Page 44

Story: Enraged By Magic

I stared at all of them, a rush of emotion coming to the surface that I couldn’t even stop. It felt like this was the moment in movies where the music started picking up with a dangerous yet triumphant tune. This was the part where the heroes made all the right choices and basked in their glory. This was the part where I looked around and realized how much I would lose if this didn’t go well, and I couldn’t stop the love I had for them all brimming to the surface until my heart felt ten times its normal size. Heat gathered behind my eyes, but at the same time, my will cemented into my body.

I didn’t give a fuck about what Granny said, or Walter. I was supposed to be here. I would do anything to be in this moment right now because that’s where being with them led to.

Randy pulled up to the wharf where people were already starting to gather. I looked up and met his eyes in the rearview mirror. “Let’s go kick some demon ass.”
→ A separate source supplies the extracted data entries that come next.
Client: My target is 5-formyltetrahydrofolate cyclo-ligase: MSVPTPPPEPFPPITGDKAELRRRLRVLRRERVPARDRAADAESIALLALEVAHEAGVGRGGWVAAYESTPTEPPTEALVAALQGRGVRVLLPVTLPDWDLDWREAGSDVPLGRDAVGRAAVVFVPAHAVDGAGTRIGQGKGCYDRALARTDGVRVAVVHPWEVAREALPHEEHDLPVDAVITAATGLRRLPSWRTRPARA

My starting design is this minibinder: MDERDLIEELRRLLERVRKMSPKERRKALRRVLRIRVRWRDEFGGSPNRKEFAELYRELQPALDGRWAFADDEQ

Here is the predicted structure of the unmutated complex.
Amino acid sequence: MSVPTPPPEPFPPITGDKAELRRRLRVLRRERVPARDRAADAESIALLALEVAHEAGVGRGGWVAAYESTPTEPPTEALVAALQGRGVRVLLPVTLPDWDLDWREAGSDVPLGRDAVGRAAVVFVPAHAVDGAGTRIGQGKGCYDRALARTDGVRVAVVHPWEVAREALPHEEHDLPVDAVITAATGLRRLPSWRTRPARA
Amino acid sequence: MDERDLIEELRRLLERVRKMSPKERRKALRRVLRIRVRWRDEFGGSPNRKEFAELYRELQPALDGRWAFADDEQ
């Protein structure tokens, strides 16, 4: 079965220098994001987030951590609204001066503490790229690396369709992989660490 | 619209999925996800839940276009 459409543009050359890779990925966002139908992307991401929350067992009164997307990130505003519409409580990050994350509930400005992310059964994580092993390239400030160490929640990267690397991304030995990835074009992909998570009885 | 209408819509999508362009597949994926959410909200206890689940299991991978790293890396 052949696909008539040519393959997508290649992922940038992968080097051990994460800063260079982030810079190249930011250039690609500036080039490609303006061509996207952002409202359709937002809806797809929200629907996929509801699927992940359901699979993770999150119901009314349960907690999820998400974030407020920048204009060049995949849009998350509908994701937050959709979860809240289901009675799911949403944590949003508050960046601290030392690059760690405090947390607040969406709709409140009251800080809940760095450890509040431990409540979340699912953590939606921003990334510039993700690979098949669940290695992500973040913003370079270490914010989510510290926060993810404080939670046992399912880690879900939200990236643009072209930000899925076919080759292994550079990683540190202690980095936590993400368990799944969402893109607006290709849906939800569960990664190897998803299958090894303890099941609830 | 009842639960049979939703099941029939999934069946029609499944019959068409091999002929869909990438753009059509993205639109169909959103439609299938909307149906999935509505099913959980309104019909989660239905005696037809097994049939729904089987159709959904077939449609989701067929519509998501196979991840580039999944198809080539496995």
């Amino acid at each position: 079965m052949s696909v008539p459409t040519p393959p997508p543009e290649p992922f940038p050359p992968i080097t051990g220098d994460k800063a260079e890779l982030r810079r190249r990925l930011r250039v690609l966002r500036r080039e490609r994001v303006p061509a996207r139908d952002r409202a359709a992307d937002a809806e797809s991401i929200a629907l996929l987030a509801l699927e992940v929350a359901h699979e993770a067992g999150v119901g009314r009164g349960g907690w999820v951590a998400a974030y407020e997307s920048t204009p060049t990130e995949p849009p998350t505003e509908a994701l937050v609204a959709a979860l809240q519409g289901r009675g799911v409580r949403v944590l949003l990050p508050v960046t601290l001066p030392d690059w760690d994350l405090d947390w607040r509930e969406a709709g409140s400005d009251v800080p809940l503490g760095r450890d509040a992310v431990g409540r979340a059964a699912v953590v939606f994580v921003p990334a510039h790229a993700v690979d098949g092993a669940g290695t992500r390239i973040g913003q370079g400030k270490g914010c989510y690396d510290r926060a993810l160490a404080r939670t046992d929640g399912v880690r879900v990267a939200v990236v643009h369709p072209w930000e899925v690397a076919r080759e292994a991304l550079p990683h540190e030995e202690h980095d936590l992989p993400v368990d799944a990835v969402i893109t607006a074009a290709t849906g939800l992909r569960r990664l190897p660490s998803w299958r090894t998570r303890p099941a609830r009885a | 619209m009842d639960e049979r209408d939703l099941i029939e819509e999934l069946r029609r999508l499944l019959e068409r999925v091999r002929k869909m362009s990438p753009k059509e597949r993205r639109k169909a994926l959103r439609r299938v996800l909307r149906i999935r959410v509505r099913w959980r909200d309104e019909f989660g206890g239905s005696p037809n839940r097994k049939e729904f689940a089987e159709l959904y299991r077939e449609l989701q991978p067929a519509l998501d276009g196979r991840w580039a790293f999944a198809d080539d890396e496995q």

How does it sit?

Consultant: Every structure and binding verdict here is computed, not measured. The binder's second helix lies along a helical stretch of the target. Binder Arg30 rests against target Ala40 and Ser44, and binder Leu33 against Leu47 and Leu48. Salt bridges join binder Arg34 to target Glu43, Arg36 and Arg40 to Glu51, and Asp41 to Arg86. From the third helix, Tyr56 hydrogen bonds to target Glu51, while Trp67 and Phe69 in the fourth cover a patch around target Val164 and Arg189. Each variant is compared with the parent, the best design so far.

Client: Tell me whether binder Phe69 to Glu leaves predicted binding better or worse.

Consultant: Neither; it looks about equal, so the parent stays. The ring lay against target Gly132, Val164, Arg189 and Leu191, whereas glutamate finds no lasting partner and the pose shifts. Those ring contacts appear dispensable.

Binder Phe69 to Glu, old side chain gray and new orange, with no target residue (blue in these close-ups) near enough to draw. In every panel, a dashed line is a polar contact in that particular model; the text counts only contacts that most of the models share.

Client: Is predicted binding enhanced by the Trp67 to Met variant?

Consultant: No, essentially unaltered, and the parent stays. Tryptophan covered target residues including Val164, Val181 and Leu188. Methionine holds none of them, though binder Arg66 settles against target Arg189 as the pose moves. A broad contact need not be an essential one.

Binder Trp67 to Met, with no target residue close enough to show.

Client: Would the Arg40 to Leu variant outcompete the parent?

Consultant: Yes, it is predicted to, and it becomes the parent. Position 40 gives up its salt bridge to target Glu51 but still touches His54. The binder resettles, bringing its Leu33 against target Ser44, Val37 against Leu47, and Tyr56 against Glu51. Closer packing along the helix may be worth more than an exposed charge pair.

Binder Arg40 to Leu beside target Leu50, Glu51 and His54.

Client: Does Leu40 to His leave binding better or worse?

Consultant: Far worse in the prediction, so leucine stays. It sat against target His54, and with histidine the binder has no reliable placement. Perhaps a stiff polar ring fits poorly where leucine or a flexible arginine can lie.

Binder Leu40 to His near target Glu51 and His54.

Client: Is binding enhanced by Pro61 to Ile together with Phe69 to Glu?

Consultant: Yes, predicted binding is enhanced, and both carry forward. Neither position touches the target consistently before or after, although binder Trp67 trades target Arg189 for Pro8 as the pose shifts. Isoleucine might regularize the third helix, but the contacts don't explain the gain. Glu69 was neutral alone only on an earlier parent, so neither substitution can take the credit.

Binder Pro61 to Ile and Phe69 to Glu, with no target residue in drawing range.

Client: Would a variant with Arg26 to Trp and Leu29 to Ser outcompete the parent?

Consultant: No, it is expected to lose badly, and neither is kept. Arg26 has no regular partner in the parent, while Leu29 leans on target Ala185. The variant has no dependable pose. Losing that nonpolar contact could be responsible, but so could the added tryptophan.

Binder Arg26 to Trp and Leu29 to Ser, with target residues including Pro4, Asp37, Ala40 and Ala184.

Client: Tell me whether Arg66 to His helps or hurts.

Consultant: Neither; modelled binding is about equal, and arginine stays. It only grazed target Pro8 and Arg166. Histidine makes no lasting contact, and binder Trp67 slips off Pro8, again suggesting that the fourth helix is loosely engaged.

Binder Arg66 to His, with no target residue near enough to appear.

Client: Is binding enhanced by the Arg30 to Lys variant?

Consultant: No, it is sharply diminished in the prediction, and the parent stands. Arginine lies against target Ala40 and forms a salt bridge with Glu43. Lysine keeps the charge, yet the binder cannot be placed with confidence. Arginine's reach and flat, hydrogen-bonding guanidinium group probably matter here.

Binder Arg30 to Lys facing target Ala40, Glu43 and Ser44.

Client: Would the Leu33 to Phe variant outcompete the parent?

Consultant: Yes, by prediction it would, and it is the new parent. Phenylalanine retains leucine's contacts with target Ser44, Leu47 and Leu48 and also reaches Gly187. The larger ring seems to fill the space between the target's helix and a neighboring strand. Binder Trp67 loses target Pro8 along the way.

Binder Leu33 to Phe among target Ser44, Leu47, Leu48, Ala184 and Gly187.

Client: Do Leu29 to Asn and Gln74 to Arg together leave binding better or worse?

He smiled at me and each of us took a second to look at one another. Who would have thought that all those weeks ago when I just showed up at Randy’s birthday party that we’d be here right now? It wasn’t what I would call full circle. Nothing should end in a demon showdown, but I guessed that this could be the beginning. Nothing was going to end here. Nothing.

We got out of the Jeep and were met first with Murphy and Anna, then Ren, then others I recognized who’d helped at the store earlier. All around, I noticed all of them were wearing their bracelets. One woman with red curly hair had a bag of them hanging off her wrist. She gestured down to it. “In case someone shows up who doesn’t have one.”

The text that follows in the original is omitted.